** Opening DATA EXTRACT block **

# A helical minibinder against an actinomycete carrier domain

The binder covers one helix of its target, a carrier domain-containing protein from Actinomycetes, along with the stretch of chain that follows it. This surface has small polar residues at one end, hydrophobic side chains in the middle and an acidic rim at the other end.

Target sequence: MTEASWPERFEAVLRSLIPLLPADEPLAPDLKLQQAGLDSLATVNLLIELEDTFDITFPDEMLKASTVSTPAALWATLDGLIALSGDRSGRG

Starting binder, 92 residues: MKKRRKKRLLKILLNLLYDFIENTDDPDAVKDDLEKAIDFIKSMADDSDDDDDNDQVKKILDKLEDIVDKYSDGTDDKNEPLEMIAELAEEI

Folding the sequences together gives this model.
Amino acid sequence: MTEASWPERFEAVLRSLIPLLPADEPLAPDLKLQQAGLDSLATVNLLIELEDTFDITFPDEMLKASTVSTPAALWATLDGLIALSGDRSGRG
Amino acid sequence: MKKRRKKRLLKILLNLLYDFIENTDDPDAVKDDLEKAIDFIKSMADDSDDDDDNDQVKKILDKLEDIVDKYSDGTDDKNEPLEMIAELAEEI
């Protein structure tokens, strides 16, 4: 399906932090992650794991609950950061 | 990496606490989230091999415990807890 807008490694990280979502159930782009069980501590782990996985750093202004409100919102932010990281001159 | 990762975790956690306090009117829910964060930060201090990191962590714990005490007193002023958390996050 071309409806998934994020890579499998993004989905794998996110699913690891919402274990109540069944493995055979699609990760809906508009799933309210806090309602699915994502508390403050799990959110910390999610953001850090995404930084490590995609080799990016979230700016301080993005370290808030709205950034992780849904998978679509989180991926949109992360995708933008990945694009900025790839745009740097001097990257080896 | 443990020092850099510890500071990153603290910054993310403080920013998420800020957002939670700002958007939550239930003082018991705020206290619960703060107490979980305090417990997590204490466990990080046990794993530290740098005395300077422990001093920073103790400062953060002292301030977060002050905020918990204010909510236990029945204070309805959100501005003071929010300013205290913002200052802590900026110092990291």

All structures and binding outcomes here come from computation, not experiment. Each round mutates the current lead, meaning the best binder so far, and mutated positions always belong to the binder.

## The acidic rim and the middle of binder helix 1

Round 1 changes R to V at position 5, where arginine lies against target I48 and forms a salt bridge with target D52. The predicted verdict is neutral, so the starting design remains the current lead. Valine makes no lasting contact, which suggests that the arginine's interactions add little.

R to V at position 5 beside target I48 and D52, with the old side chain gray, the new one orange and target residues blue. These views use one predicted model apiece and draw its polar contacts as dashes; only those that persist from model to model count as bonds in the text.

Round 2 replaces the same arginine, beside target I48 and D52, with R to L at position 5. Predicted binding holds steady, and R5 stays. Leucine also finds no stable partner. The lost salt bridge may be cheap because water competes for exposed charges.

** Closing DATA EXTRACT block **

_WHAT YOU NEED TO DO_: This task calls for every entry above to be transcribed exactly.

_EXERCISE OUTPUT_:
# A helical minibinder against an actinomycete carrier domain

The binder covers one helix of its target, a carrier domain-containing protein from Actinomycetes, along with the stretch of chain that follows it. This surface has small polar residues at one end, hydrophobic side chains in the middle and an acidic rim at the other end.

Target sequence: MTEASWPERFEAVLRSLIPLLPADEPLAPDLKLQQAGLDSLATVNLLIELEDTFDITFPDEMLKASTVSTPAALWATLDGLIALSGDRSGRG

Starting binder, 92 residues: MKKRRKKRLLKILLNLLYDFIENTDDPDAVKDDLEKAIDFIKSMADDSDDDDDNDQVKKILDKLEDIVDKYSDGTDDKNEPLEMIAELAEEI

Folding the sequences together gives this model.
Amino acid sequence: MTEASWPERFEAVLRSLIPLLPADEPLAPDLKLQQAGLDSLATVNLLIELEDTFDITFPDEMLKASTVSTPAALWATLDGLIALSGDRSGRG
Amino acid sequence: MKKRRKKRLLKILLNLLYDFIENTDDPDAVKDDLEKAIDFIKSMADDSDDDDDNDQVKKILDKLEDIVDKYSDGTDDKNEPLEMIAELAEEI
């Protein structure tokens, strides 16, 4: 399906932090992650794991609950950061 | 990496606490989230091999415990807890 807008490694990280979502159930782009069980501590782990996985750093202004409100919102932010990281001159 | 990762975790956690306090009117829910964060930060201090990191962590714990005490007193002023958390996050 071309409806998934994020890579499998993004989905794998996110699913690891919402274990109540069944493995055979699609990760809906508009799933309210806090309602699915994502508390403050799990959110910390999610953001850090995404930084490590995609080799990016979230700016301080993005370290808030709205950034992780849904998978679509989180991926949109992360995708933008990945694009900025790839745009740097001097990257080896 | 443990020092850099510890500071990153603290910054993310403080920013998420800020957002939670700002958007939550239930003082018991705020206290619960703060107490979980305090417990997590204490466990990080046990794993530290740098005395300077422990001093920073103790400062953060002292301030977060002050905020918990204010909510236990029945204070309805959100501005003071929010300013205290913002200052802590900026110092990291």

All structures and binding outcomes here come from computation, not experiment. Each round mutates the current lead, meaning the best binder so far, and mutated positions always belong to the binder.

## The acidic rim and the middle of binder helix 1

Round 1 changes R to V at position 5, where arginine lies against target I48 and forms a salt bridge with target D52. The predicted verdict is neutral, so the starting design remains the current lead. Valine makes no lasting contact, which suggests that the arginine's interactions add little.

R to V at position 5 beside target I48 and D52, with the old side chain gray, the new one orange and target residues blue. These views use one predicted model apiece and draw its polar contacts as dashes; only those that persist from model to model count as bonds in the text.

Round 2 replaces the same arginine, beside target I48 and D52, with R to L at position 5. Predicted binding holds steady, and R5 stays. Leucine also finds no stable partner. The lost salt bridge may be cheap because water competes for exposed charges.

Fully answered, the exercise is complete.